朝着身边摆摆手:“红缨,你去把容大佑请到合欢宫去,本宫一会儿就到。”
也顾不得是不是外臣晚上不要进后宫的规矩,而现在偌大的后宫里,也没有一个妃子,更是不怕大哥祸乱后宫了,转头,见皇上和一边的几个大臣正在商议事情,也就没有打扰他,扶着翡翠起身,提前退场。
回到宫殿,瞧见大哥正在宫殿里拉回的焦急走着,见到她紧忙过去要给她行礼,却是被容锦歌给拦住了。
“大哥,不必多礼,快快请坐。”
“皇后娘娘你也坐。”容大佑很有礼貌的轻声道。
容锦歌微微的一怔,微微的摇头,坐在了大哥身侧的椅子上,瞧着紧随落座的大哥,有些不悦的道:“大哥,几个月不见怎么就跟小妹生分了?”
容大佑看小妹生气噘嘴,欣慰的笑了笑:“哪能呢,只是现在你身为皇后,形式作风一定要紧守克制自己,君臣之礼不可废,不然让外人看了去,成何体统。”

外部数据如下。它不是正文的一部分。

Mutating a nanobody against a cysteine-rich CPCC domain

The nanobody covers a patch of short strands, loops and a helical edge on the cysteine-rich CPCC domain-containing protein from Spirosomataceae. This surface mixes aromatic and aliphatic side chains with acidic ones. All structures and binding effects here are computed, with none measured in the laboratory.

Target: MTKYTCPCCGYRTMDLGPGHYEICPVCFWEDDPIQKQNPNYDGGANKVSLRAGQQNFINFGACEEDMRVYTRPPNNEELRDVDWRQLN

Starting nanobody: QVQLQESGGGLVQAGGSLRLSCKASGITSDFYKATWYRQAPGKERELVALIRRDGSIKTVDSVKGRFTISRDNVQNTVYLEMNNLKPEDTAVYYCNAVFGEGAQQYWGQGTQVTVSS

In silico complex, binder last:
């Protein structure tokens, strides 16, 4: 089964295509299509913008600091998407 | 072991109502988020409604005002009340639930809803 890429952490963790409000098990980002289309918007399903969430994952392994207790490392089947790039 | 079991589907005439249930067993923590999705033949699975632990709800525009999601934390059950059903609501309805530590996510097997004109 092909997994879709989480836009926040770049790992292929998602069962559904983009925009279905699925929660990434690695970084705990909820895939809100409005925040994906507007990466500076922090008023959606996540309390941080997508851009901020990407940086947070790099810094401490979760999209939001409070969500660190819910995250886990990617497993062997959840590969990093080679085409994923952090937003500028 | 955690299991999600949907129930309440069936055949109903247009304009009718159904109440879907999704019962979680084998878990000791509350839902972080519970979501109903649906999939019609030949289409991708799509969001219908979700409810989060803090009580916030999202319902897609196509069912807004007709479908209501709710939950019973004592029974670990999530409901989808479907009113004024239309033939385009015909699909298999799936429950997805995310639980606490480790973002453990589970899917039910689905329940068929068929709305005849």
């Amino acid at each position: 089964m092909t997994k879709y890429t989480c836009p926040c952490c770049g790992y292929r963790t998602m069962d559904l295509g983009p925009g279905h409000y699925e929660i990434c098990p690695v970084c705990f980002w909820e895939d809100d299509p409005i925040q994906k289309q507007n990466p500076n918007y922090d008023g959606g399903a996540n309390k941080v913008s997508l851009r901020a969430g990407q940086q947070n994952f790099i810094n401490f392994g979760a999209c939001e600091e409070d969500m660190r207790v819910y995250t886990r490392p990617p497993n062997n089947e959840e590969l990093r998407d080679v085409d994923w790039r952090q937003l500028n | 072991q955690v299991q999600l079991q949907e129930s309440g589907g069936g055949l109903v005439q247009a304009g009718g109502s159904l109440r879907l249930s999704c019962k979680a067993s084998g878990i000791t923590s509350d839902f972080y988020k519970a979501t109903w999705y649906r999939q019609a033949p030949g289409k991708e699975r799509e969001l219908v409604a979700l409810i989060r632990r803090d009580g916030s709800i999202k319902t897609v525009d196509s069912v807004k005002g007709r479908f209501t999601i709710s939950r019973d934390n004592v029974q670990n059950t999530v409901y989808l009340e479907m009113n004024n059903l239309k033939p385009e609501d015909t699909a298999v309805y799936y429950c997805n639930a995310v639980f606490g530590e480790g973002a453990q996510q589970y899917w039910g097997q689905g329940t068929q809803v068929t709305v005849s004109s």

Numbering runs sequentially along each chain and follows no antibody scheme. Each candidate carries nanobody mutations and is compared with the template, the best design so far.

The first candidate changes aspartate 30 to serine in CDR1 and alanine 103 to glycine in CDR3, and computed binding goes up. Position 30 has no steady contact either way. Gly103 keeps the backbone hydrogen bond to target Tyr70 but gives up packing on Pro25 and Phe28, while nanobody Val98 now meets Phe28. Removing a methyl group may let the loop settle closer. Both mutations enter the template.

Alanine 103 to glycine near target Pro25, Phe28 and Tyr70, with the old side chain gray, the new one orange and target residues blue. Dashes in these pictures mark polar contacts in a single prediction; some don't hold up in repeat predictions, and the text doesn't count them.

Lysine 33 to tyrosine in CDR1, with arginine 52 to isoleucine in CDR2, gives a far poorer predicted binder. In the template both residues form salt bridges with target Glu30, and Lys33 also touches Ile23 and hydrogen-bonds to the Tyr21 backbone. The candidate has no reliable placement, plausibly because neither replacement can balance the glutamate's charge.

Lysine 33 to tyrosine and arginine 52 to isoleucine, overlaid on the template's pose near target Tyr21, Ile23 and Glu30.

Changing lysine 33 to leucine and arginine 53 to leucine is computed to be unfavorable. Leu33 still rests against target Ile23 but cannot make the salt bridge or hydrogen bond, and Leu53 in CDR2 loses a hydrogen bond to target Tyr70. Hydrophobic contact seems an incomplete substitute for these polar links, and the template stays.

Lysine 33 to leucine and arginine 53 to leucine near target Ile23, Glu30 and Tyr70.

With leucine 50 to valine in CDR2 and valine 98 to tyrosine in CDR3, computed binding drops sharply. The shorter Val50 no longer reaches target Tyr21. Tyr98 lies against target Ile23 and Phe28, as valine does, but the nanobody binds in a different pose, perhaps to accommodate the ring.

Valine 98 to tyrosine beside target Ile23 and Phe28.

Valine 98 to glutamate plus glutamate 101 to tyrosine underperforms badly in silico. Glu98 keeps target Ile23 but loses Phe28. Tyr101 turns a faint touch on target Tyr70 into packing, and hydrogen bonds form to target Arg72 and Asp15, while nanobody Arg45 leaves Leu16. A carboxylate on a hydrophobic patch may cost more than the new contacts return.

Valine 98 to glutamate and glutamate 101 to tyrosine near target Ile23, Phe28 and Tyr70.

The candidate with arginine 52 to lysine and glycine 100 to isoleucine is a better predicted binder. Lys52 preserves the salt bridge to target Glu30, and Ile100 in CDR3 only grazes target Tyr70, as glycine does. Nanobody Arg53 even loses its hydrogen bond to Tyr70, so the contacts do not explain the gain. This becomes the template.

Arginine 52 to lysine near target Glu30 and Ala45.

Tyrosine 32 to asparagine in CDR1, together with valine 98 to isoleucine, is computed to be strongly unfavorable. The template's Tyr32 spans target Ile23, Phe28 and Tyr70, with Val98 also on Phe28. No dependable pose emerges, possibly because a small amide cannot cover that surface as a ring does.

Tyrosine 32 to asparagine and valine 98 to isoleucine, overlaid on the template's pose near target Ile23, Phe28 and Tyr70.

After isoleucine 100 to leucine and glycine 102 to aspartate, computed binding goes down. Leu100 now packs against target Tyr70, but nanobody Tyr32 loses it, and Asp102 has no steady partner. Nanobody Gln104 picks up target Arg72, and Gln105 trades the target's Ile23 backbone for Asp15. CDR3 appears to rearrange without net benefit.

“大哥说的是,可这里根本就没有外人在,所以大哥你呀还是把心放到肚子里。”容锦歌调皮的眨眨眼,她这大哥,做什么都谨守本分,死板了一些,不过想着他说的话似乎也不错,现在容家被朝中大臣紧紧的盯着,都在观望容家,若是一个不慎也很有可能被弹劾,什么事情还是小心为妙。
“大哥,我前段时间可是见了未来的大嫂了,这次回来是不是应该把这婚礼给办了?我瞧着董美宣着实的不错,大哥当真是好眼光。”

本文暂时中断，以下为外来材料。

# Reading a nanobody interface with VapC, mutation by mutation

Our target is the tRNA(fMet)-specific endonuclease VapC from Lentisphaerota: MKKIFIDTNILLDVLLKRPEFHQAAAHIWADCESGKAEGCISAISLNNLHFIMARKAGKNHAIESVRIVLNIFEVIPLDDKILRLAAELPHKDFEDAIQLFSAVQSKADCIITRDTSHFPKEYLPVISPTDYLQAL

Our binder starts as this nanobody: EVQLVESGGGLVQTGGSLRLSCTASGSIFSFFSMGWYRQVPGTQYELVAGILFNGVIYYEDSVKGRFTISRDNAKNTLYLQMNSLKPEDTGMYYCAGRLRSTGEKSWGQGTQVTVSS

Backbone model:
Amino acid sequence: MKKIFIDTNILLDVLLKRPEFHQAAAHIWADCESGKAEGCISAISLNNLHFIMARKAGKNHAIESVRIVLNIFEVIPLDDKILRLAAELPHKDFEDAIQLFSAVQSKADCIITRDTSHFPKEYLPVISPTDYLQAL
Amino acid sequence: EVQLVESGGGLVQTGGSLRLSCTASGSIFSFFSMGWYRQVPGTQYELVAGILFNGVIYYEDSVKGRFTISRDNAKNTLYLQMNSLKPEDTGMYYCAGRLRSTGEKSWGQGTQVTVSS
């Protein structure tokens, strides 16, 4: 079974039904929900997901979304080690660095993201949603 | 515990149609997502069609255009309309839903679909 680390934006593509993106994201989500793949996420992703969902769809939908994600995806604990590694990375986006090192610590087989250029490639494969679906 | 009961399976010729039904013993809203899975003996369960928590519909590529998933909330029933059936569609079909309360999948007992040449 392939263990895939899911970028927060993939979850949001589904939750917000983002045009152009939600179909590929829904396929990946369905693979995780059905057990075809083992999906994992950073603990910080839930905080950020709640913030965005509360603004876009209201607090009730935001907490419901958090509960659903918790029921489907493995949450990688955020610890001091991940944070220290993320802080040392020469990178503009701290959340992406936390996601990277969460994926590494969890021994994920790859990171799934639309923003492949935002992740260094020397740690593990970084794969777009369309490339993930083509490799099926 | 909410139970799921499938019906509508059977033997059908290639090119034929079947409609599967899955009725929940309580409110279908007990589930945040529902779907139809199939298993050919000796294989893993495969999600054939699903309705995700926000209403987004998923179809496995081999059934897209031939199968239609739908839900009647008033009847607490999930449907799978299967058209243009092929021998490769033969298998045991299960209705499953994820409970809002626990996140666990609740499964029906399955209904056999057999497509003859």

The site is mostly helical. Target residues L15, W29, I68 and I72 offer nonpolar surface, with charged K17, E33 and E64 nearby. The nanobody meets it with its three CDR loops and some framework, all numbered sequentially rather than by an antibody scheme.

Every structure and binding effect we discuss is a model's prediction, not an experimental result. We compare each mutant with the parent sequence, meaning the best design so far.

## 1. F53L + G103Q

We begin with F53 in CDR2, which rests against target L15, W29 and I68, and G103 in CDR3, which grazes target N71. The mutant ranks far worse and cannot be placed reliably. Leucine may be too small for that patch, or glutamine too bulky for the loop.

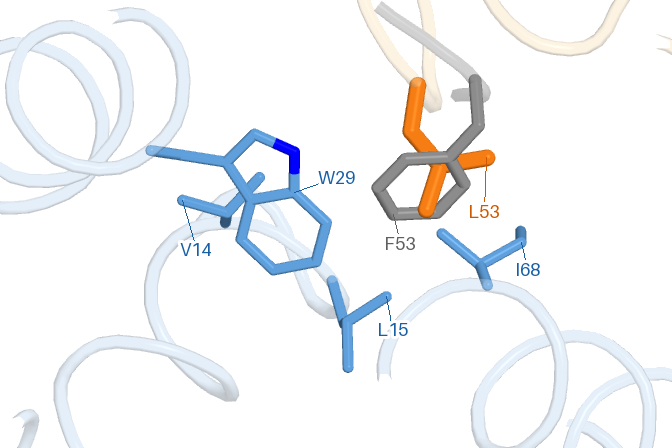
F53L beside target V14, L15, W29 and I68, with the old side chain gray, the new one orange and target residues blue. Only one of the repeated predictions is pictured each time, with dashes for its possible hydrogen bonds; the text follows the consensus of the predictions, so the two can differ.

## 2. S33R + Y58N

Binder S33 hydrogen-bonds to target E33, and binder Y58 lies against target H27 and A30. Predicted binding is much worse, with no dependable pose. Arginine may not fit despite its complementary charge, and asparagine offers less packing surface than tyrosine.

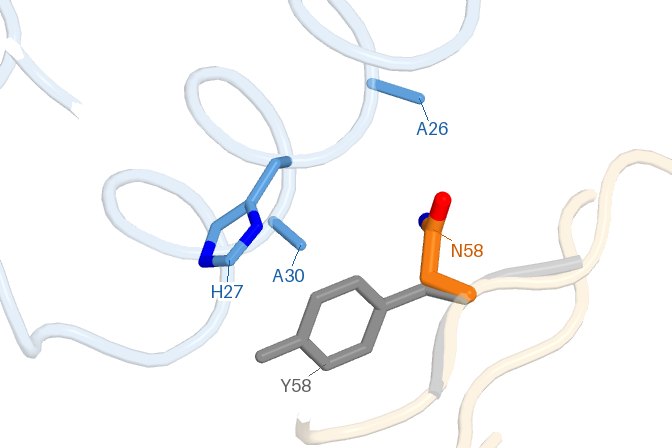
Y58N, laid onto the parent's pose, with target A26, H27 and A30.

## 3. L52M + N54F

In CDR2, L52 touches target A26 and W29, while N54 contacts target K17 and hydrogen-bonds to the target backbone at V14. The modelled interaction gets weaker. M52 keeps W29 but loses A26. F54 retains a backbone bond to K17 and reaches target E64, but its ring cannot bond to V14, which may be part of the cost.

她说的可是真的,董美宣此人八面玲珑,交际手腕可是一流,连她都自叹不如。
容大佑说道已经定了婚的懂美宣,脸颊上还是不免为之一红,抿唇浅浅的笑了笑,颔首:“恩,不脱了,已经到这岁数。”说完,更是觉的脸颊滚烫滚烫的,说不出来的感觉。
容锦歌瞧见大哥低下头,脸色泛红,这分明就是不好意思了,害羞了,也就没有在逗他,今年眼瞅这就要到年底了,估计这婚期又要推到了明年,只是这一推在推的也着实不是事情,若是不行,就年底把婚礼给办了,反正还有一个月,不过还是问过钦天监,挑选个吉日才是真的,其余的一切都好说,打定了主意,默默地藏在心底,要是让他去办这件事情,估计也就到猴年马月去了。
说了会儿子的话,想到……想到西宁都已经没了,那……他或许去过宗子逸的府邸,张张嘴,没问,她害怕,不知道妙音的下落,兴许她还能抱着一线希望,若是知道了妙音的下落,要是……那种结果自己真的是不想看见,沉吟了半晌,脸色也比刚才难看了不少。
“小妹,是否有什么话要问哥哥的?尽管的说,要是大哥知道的,一定会告诉你!”瞧见小妹犹犹豫豫的,他挑了下眉问道。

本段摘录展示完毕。